Wednesday 20 March 2019

'We're up for the fight' - Ireland refusing to give up on hosting 2023 Rugby World Cup despite massive setback

Left to right: IRFU Chief Executive Philip Brown, Taoiseach Leo Varadkar and Dick Spring Chairman of Ireland 2023 Oversight Board, during the 2023 Rugby World Cup host candidates presentations at the Royal Garden Hotel in London. Photo: Nick Ansell/PA Wire
Left to right: IRFU Chief Executive Philip Brown, Taoiseach Leo Varadkar and Dick Spring Chairman of Ireland 2023 Oversight Board, during the 2023 Rugby World Cup host candidates presentations at the Royal Garden Hotel in London. Photo: Nick Ansell/PA Wire
Independent.ie Newsdesk

Independent.ie Newsdesk

South Africa has received the World Rugby board's recommendation to host the 2023 World Cup.

The announcement almost certainly ends Ireland's hopes of staging the tournament on its own for the first time.

An official decision will not be made until November 15 although South Africa is all but guaranteed to pip Ireland and France, with World Rugby's council unlikely to go against its board.

World Rugby chairman Bill Beaumont said: "The comprehensive and independently scrutinised evaluation reaffirmed that we have three exceptional bids but it also identified South Africa as a clear leader based on performance against the key criteria, which is supported by the board in the recommendation."

The host candidate evaluation report assessed a series of categories: vision and hosting concept, tournament organisation and schedule, venues and host cities, tournament infrastructure, and finance, commercial and commitments.

Each was weighted as a percentage and then combined, with South Africa receiving the highest mark of 78.97 per cent, with France on 75.88 per cent and Ireland 72.25 per cent.

Beaumont added: "I would like to congratulate South Africa on a superb bid and all the bid teams for their dedication and professionalism throughout the process to date.

"Our colleagues on the World Rugby council will now meet on 15 November in London to consider the board's recommendation and vote to decide the host of Rugby World Cup 2023."

South Africa last staged the World Cup in 1995, the first major sporting event the country hosted following the end of apartheid and the final tournament under rugby union's amateur era.

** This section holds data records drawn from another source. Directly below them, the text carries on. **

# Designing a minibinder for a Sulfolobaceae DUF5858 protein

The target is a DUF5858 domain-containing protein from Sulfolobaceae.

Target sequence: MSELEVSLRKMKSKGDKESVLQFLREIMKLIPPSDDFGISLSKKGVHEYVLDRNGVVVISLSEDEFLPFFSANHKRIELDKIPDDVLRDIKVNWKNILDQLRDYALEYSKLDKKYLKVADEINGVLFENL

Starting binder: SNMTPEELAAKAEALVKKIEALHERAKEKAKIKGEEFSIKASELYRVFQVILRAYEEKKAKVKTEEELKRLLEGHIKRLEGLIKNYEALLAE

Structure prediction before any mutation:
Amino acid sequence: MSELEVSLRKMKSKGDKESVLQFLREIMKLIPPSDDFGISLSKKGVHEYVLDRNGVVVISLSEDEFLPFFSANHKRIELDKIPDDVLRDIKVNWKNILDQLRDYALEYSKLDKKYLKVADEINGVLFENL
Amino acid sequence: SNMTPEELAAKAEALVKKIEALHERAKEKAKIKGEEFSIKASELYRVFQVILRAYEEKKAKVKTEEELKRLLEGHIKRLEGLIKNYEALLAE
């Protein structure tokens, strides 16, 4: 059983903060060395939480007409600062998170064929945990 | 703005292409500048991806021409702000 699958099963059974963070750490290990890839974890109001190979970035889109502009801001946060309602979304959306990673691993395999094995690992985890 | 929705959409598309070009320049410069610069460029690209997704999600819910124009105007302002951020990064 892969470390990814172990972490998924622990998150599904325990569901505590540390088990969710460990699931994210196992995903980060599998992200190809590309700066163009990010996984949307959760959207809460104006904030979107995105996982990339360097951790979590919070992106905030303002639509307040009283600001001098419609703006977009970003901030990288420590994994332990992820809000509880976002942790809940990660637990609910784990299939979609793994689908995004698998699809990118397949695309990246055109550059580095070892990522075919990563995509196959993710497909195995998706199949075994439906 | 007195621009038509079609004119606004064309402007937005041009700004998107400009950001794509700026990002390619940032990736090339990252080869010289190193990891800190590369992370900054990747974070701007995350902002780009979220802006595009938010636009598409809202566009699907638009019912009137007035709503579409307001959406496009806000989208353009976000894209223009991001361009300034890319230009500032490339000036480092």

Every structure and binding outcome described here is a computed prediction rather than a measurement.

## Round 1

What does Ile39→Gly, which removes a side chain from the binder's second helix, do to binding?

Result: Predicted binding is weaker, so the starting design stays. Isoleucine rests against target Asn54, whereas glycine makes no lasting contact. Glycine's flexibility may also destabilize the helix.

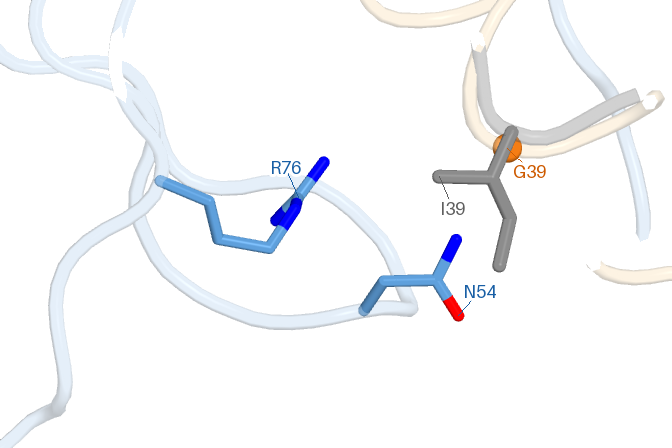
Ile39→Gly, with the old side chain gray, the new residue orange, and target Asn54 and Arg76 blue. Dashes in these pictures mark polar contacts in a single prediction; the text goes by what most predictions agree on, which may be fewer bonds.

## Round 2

The Springboks defeated New Zealand in the final, and the sight of Nelson Mandela in a South African rugby jersey and cap, presenting the Webb Ellis Cup to captain Francois Pienaar, remains one of sport's most unifying and enduring images.

Ireland staged World Cup matches in 1991 and 1999 but had been seeking to host the tournament on its own in six years' time, proposing a cross-border pitch that was backed by British Prime Minister Theresa May.

Despite finishing third in the evaluation report, Ireland's bid team is unwilling to concede defeat.

Chairman Dick Spring told the Irish Rugby Football Union's website: "While It is disappointing not to have received the initial recommendation from Rugby World Cup Board Limited, there is nothing in the report which is insurmountable and this is certainly not the end of the road.

"We absolutely believe Ireland can secure the tournament for 2023. Our team will compete to the final whistle as we bid to turn our historic bid plans into reality.

"We still have confidence that the council members, who vote on November 15th, will place their trust in Ireland to deliver an outstanding 2023 Rugby World Cup."

"We're still in there and we're up for the fight."

Minister Shane Ross reacted to the news saying Ireland's bid is "far from over".

He took to Twitter to say:

"First round in rugby World Cup bid to South Africa!

"Far from over. Ireland squad already togging out for second half and win on November 15".

Minister Ross stated: “This is difficult setback but one that we can overcome.  World Rugby made it clear that they were very impressed by the quality and detail of the Irish bid.  The Report highlighted that Ireland has all the capabilities to host an outstanding Rugby World Cup in 2023.  I am strongly encouraged by two things: firstly that World Rugby have made it clear that “any of the three candidates could host a successful Rugby World Cup”.  I am also encouraged that we ran both South Africa and France very close in the scoring.”

Minister of State Brendan Griffin added: “This bid is still winnable.  Ultimately, the decision rests with the Council Members of World Rugby. We can still do this.  The IRFU will draw on all of their Irish spirit over the coming weeks to relay Ireland’s compelling proposition to the Council ahead of the vote on November 15th.  South Africa may be the favourite now, but the final vote is two weeks away, a long time in sport and politics.”